=== Directions for this task ===
Retype exactly the lines below, starting with the line that contains "The first variant" and ending with the last line; leave out any pictures.

=== Task input ===
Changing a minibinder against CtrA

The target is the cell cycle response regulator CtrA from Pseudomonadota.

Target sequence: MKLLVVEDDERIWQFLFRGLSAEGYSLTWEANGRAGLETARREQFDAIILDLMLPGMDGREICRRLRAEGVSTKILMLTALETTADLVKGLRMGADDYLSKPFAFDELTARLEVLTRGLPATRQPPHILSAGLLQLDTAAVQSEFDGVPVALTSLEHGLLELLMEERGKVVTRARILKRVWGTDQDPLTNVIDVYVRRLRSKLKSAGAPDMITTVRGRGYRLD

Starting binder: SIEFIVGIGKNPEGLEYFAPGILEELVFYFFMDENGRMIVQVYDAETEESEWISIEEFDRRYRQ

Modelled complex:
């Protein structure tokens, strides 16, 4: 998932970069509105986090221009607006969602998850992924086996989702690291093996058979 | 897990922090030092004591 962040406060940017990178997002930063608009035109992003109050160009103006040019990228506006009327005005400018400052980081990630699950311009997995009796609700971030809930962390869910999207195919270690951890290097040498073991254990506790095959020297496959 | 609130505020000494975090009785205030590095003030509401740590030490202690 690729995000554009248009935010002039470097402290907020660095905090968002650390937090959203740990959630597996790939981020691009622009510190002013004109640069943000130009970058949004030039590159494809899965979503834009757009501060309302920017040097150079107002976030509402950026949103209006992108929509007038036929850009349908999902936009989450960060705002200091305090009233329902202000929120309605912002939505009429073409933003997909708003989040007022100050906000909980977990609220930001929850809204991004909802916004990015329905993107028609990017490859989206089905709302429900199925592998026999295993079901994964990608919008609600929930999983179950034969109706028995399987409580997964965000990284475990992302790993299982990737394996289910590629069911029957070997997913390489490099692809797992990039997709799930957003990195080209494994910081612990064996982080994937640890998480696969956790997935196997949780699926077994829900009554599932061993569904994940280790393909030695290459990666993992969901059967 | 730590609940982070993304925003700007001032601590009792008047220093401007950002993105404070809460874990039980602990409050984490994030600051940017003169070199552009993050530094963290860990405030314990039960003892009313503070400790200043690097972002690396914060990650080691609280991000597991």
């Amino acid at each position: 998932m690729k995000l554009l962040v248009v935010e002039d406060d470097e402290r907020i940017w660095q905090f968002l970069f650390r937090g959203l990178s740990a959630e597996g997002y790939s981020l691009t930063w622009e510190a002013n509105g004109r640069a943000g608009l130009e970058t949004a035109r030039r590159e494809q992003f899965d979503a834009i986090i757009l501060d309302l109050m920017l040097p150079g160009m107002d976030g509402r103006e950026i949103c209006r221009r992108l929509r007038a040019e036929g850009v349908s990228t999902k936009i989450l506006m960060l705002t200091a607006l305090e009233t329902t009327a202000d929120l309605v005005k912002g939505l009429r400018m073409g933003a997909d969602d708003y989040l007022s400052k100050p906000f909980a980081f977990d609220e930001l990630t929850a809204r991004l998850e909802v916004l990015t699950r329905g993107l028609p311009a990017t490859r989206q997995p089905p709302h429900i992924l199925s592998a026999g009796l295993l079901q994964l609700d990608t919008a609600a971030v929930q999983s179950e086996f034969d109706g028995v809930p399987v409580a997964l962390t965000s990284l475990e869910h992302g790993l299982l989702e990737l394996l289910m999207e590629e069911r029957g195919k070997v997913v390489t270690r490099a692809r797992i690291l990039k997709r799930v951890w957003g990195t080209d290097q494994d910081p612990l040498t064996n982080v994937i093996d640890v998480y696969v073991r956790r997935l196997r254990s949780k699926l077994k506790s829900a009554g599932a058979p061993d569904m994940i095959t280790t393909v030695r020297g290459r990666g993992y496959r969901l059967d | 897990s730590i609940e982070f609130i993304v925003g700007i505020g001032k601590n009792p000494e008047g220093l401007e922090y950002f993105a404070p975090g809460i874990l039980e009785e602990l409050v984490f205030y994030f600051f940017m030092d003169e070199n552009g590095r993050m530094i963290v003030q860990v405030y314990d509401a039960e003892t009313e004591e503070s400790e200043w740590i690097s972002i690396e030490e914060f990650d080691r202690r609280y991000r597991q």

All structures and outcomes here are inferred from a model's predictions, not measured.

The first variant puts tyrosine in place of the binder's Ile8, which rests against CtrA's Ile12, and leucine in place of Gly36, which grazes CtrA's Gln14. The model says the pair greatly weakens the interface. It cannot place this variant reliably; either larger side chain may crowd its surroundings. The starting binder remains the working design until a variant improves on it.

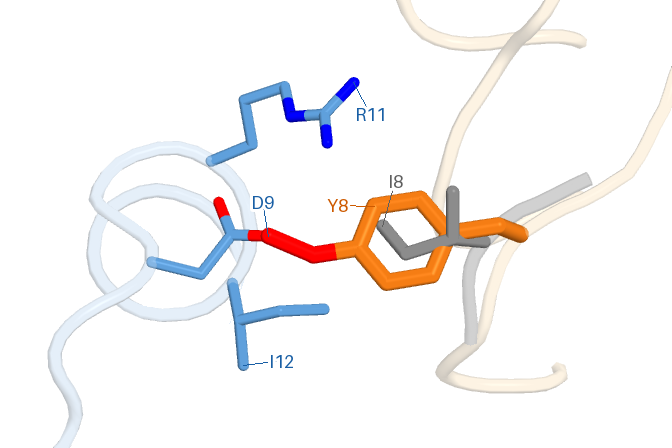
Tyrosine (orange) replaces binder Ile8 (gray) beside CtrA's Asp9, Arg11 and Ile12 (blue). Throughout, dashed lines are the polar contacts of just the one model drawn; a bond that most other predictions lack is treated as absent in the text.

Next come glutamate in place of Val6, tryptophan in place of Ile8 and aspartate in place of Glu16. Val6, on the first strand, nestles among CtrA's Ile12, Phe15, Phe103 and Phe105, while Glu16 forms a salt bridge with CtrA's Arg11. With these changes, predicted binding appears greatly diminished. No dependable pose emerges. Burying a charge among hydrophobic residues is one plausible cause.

=== Response to this exercise ===
The first variant puts tyrosine in place of the binder's Ile8, which rests against CtrA's Ile12, and leucine in place of Gly36, which grazes CtrA's Gln14. The model says the pair greatly weakens the interface. It cannot place this variant reliably; either larger side chain may crowd its surroundings. The starting binder remains the working design until a variant improves on it.

Tyrosine (orange) replaces binder Ile8 (gray) beside CtrA's Asp9, Arg11 and Ile12 (blue). Throughout, dashed lines are the polar contacts of just the one model drawn; a bond that most other predictions lack is treated as absent in the text.

Next come glutamate in place of Val6, tryptophan in place of Ile8 and aspartate in place of Glu16. Val6, on the first strand, nestles among CtrA's Ile12, Phe15, Phe103 and Phe105, while Glu16 forms a salt bridge with CtrA's Arg11. With these changes, predicted binding appears greatly diminished. No dependable pose emerges. Burying a charge among hydrophobic residues is one plausible cause.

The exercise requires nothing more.